The International Criminal Court (ICC) has already opened an investigation into the events in Ukraine. “Ukraine is a scene of crime (…). We must pierce the fog of war to get to the truth,” his prosecutor, Briton Karim Khan, said on Wednesday in Boutcha, near kyiv.

But lawyers are more cautious than politicians.


“The word genocide has a precise legal definition, but it is also widely used by politicians and activists because of its ability to inflame and excite” public opinion, explains to AFP William Schabas, professor of international law at the Middlesex University of London.

“It’s a superlative, a term you use when other labels like ‘war crimes’ and ‘crimes against humanity’ don’t seem to be rhetorically effective enough,” he says, qualifying the About Joe Biden from ‘Horsemen’.

Because de facto, the fundamental issue goes far beyond international oratorical contests.

The qualifications of war crimes, crimes against humanity, genocide respond to specific facts which, like any legal matter, must go beyond the emotional to come under an established and demonstrated truth.

“Careful and cautious”

“We have a conflict that amazes us all. Barely begun, international criminal justice is set in motion”, notes Céline Bardet, lawyer and international criminal investigator, “shocked” that the ICC prosecutor goes to kyiv and meets with President Zelensky.

“That he decides to open an investigation so quickly, so much the better, I expect him to do the same from now on for all conflicts,” she adds.


And the jurist to call for a distanced justice, protected from the emotion caused by the accumulation of civilian victims in Ukraine.

“Justice needs distance so as not to fall into all this hubbub.

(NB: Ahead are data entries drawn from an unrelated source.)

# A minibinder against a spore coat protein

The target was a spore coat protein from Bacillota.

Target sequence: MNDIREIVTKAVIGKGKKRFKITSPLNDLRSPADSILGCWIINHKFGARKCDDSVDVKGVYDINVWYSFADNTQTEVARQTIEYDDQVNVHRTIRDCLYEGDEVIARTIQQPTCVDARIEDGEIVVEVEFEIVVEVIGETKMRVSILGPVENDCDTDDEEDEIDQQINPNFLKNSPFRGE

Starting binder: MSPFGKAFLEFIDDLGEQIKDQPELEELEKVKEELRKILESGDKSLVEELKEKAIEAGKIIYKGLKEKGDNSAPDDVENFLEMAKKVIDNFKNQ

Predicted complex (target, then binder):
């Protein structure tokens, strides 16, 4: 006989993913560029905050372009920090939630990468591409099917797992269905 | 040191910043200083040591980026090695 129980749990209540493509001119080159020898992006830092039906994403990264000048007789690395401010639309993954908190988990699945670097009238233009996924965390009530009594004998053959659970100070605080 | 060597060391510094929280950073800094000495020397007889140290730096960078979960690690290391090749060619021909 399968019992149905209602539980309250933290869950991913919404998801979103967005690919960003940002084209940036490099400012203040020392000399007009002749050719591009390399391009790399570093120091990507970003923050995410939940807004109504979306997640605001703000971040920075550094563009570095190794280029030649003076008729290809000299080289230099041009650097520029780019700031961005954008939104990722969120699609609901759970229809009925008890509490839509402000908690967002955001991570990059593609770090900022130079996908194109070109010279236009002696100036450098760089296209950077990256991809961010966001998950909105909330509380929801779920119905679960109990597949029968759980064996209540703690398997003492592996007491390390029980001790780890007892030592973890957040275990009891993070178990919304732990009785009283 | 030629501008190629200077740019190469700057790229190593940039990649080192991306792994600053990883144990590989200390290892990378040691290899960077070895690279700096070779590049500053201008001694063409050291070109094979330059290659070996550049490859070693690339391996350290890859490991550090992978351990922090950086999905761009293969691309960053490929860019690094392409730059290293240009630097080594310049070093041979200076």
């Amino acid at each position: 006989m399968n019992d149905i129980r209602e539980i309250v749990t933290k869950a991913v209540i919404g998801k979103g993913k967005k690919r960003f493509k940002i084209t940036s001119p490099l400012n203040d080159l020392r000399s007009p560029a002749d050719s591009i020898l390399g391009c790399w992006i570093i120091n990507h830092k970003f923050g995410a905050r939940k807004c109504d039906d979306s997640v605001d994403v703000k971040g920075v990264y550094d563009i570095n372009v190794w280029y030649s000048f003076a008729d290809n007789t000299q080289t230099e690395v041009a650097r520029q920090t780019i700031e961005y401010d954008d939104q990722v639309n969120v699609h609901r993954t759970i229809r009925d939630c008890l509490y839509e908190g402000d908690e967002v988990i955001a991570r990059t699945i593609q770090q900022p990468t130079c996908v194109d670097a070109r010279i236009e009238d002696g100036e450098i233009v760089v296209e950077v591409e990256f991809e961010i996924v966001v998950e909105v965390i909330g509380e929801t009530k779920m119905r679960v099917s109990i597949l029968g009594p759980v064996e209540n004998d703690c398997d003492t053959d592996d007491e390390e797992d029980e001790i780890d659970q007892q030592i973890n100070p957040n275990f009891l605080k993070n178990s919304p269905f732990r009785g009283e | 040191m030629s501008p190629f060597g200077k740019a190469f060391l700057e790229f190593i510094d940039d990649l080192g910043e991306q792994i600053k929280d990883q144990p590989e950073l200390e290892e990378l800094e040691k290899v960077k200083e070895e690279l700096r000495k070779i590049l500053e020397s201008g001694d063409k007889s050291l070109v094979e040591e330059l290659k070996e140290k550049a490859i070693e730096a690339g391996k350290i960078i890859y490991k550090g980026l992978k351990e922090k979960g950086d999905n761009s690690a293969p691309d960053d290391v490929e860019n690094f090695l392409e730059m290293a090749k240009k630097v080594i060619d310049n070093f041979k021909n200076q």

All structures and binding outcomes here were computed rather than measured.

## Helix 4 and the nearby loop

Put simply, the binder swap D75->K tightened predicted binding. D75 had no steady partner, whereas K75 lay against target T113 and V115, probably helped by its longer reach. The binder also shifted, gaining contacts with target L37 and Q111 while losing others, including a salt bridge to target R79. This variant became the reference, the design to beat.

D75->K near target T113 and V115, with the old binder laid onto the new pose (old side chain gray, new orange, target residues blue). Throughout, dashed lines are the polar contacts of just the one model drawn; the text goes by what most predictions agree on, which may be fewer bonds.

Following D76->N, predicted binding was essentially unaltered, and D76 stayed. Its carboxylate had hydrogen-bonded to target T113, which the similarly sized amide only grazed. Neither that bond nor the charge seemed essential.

The time for justice is not the time for conflict”, she insists, fearing that the ICC will reinforce its image of a jurisdiction which “works when Westerners push it to do so”.

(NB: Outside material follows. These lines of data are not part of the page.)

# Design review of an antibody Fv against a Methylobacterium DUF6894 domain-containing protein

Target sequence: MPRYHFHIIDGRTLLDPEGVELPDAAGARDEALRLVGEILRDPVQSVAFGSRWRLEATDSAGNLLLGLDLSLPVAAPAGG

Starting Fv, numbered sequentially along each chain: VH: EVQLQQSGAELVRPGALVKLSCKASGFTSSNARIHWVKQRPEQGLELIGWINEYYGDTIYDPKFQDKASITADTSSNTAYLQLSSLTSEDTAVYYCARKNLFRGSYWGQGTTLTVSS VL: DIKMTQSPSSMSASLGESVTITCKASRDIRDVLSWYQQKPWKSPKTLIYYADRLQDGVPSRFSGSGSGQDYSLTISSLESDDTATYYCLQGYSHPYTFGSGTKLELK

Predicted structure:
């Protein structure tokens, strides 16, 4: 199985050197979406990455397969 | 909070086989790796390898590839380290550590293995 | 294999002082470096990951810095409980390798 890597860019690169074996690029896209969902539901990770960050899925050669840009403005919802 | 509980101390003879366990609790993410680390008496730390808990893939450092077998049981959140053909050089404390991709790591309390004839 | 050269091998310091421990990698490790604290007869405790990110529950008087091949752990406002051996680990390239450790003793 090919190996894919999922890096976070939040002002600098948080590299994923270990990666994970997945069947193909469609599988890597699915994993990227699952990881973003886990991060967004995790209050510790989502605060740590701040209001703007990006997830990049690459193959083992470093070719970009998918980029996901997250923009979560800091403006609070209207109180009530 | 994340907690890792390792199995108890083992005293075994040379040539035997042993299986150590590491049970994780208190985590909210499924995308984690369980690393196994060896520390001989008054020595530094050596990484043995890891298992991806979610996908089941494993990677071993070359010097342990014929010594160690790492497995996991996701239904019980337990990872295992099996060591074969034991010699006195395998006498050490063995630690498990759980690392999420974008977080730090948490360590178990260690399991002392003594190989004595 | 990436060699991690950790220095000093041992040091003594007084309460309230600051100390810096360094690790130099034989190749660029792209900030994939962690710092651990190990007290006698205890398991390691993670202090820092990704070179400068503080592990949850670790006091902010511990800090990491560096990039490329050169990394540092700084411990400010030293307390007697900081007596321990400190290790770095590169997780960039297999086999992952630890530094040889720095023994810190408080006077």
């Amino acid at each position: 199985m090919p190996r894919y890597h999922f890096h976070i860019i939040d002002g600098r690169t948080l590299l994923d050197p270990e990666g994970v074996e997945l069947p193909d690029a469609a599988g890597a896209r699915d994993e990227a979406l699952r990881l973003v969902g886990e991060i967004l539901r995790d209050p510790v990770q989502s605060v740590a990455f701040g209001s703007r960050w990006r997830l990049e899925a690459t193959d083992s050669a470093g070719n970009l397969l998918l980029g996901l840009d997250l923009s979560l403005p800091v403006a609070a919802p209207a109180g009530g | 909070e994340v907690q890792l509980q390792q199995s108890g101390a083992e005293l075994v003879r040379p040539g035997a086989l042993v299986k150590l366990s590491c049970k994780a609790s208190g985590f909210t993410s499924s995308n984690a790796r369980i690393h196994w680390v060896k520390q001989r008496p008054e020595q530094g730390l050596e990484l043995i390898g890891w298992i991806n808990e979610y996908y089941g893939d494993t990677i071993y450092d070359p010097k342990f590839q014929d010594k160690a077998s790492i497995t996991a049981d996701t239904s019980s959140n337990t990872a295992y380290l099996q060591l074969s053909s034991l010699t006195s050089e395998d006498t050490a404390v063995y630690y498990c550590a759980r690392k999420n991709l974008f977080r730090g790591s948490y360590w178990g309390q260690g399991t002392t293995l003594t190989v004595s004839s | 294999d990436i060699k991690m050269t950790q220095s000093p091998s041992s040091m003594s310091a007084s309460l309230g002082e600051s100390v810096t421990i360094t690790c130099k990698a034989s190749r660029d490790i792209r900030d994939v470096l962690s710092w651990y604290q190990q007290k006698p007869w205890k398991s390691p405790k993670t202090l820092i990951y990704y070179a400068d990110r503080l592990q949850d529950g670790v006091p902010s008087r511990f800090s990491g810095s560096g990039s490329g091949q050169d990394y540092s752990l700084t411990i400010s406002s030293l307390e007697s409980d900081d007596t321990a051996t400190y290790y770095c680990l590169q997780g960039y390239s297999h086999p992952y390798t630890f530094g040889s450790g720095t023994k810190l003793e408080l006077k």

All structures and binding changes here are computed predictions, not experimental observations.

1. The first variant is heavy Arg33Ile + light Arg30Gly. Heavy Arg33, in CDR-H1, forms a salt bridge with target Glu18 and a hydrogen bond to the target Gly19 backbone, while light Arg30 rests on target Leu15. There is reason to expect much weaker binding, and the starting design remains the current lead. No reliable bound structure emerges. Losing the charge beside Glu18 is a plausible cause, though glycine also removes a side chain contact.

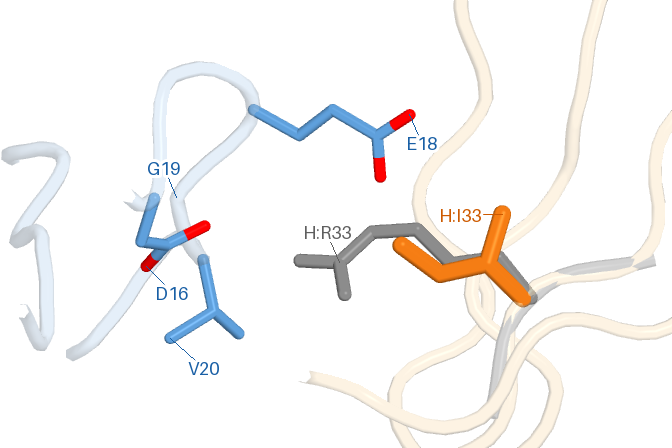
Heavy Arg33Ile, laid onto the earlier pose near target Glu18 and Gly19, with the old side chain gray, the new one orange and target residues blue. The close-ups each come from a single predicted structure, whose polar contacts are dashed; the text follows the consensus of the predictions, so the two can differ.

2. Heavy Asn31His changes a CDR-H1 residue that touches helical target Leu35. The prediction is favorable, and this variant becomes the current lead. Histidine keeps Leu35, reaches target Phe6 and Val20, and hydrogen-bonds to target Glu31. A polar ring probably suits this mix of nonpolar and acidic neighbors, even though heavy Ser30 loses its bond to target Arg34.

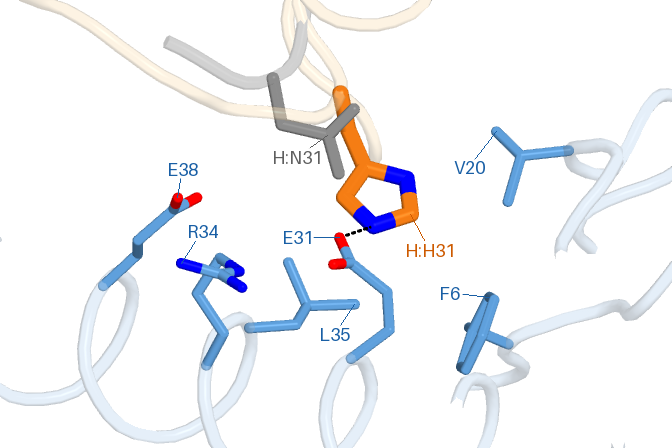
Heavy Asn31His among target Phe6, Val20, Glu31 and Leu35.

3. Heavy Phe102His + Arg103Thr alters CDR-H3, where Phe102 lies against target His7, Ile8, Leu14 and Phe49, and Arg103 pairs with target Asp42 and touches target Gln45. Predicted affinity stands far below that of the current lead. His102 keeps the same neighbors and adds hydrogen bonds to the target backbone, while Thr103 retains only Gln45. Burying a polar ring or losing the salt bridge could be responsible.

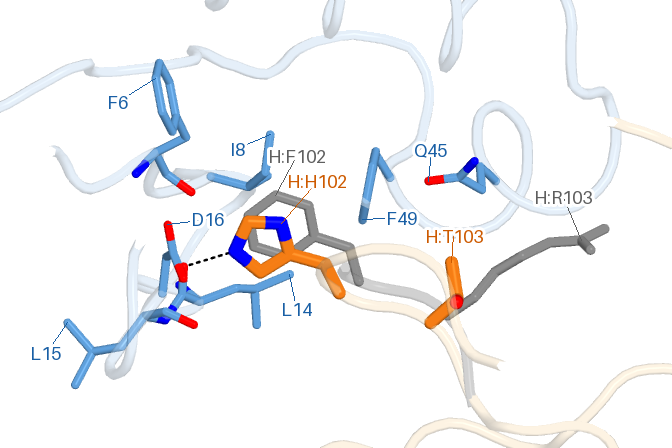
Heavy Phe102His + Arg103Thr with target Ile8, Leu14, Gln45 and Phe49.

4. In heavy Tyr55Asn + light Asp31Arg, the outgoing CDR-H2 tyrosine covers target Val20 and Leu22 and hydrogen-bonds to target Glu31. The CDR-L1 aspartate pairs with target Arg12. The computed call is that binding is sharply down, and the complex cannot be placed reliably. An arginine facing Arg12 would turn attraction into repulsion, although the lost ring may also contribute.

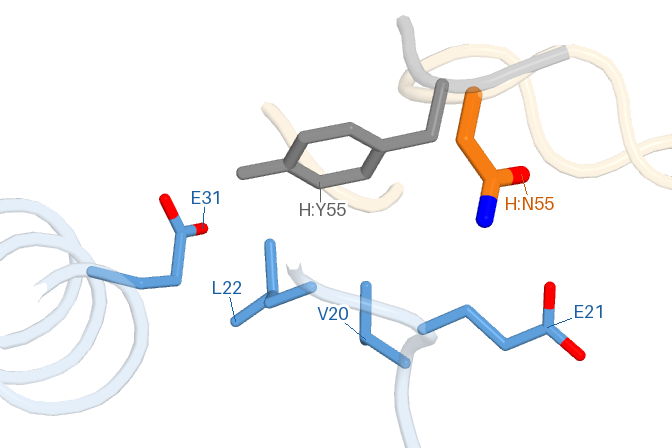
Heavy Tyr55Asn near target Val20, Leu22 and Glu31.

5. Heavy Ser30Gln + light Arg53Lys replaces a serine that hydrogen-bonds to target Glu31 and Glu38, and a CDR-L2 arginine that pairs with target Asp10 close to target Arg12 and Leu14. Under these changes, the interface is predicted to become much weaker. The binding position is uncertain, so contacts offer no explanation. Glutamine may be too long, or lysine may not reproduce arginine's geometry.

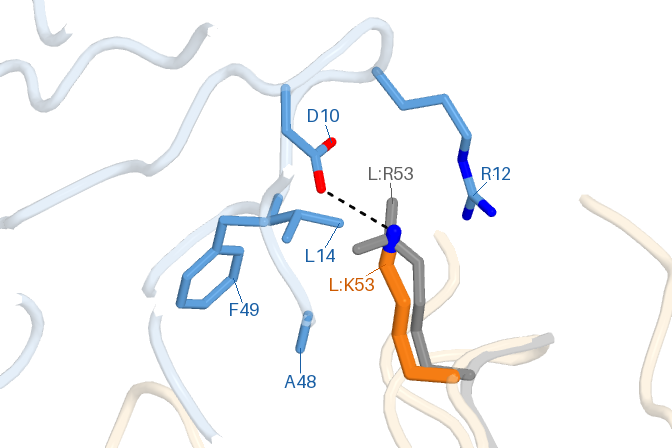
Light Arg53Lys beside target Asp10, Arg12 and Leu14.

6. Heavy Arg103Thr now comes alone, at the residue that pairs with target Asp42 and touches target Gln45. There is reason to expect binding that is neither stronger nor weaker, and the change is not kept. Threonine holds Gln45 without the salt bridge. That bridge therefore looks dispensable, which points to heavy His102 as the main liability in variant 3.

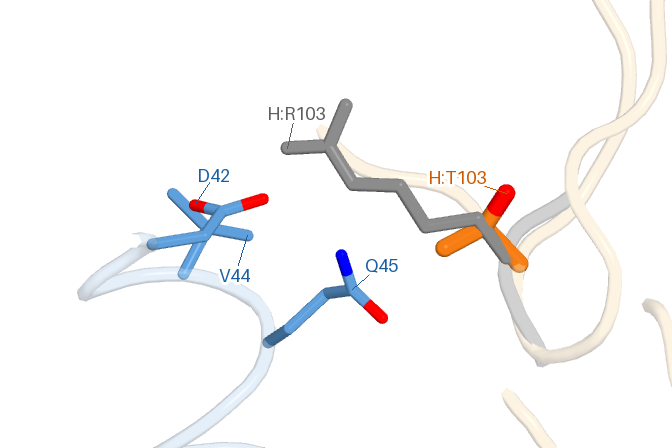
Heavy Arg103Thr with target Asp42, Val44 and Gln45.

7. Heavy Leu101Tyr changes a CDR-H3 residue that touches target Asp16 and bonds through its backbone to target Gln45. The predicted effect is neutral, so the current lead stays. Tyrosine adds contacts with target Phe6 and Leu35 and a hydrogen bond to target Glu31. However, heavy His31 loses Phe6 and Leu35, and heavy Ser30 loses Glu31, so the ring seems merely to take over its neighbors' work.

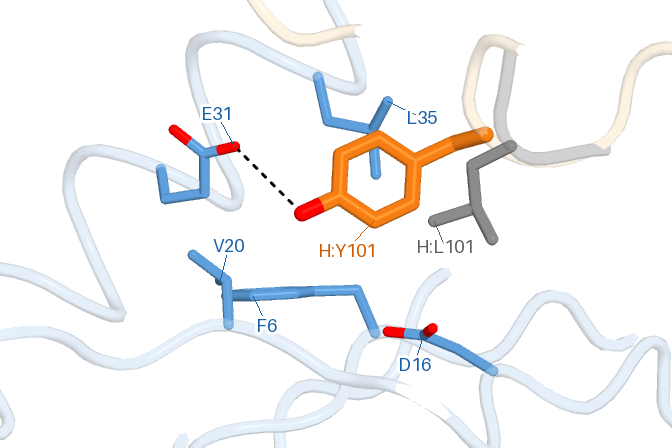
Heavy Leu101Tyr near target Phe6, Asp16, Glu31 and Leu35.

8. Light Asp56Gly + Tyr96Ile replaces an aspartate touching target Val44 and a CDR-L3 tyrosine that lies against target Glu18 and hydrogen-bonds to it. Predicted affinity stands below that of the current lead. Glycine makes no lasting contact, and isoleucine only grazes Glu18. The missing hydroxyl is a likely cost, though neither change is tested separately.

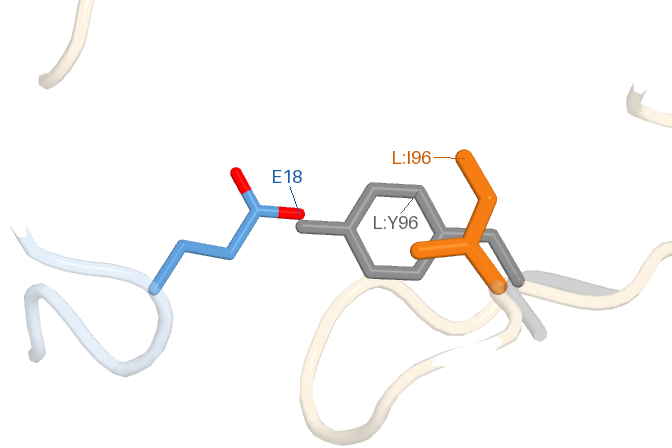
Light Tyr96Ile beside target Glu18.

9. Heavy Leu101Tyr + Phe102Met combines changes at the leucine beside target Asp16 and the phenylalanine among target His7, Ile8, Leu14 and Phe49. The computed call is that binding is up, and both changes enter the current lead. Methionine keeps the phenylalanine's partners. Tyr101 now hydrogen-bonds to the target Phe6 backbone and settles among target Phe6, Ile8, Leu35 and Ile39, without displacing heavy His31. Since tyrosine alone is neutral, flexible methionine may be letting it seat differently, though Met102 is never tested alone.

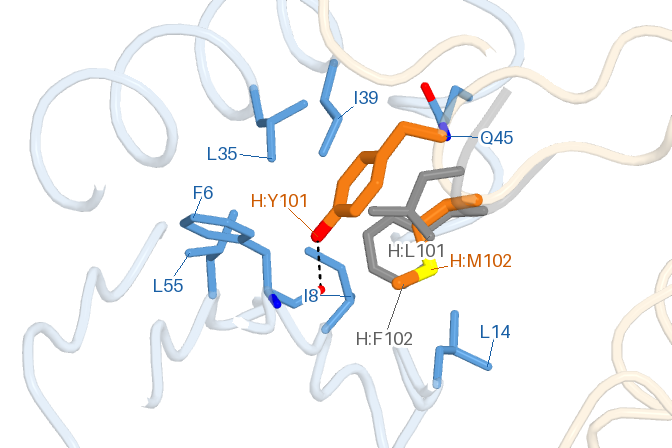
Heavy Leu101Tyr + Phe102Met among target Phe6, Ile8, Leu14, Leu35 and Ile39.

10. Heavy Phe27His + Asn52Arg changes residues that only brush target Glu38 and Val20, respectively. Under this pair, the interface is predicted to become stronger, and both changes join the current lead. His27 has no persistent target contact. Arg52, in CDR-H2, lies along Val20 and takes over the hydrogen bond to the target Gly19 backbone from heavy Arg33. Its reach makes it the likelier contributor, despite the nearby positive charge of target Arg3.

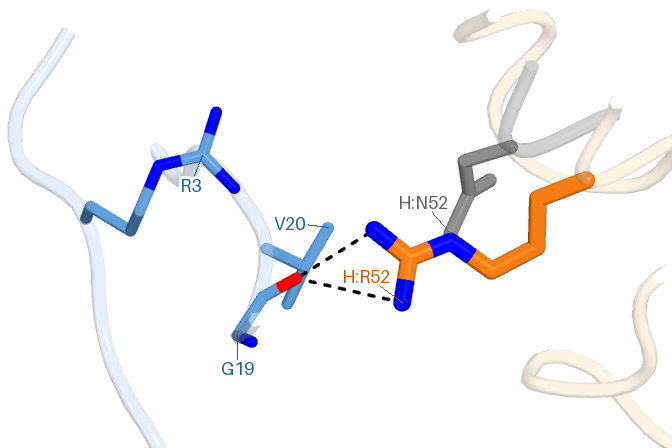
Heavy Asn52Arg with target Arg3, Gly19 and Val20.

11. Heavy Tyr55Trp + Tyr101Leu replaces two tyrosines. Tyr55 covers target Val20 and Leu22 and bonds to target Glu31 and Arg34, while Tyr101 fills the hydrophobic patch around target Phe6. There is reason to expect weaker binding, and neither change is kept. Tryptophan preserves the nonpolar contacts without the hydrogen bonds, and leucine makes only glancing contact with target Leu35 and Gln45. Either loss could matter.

Cecily Rose for her part defends the need to act quickly. “It’s better to collect the evidence now than in five years,” she said.

“We can certainly take this opportunity to discuss how selective international justice has been,” she admits. “But we cannot say that nothing should be done in Ukraine”.

And while waiting for justice to establish the facts, the word “genocide” should “be used with great care and caution, preferably on the basis of an independent investigation”, insists the expert.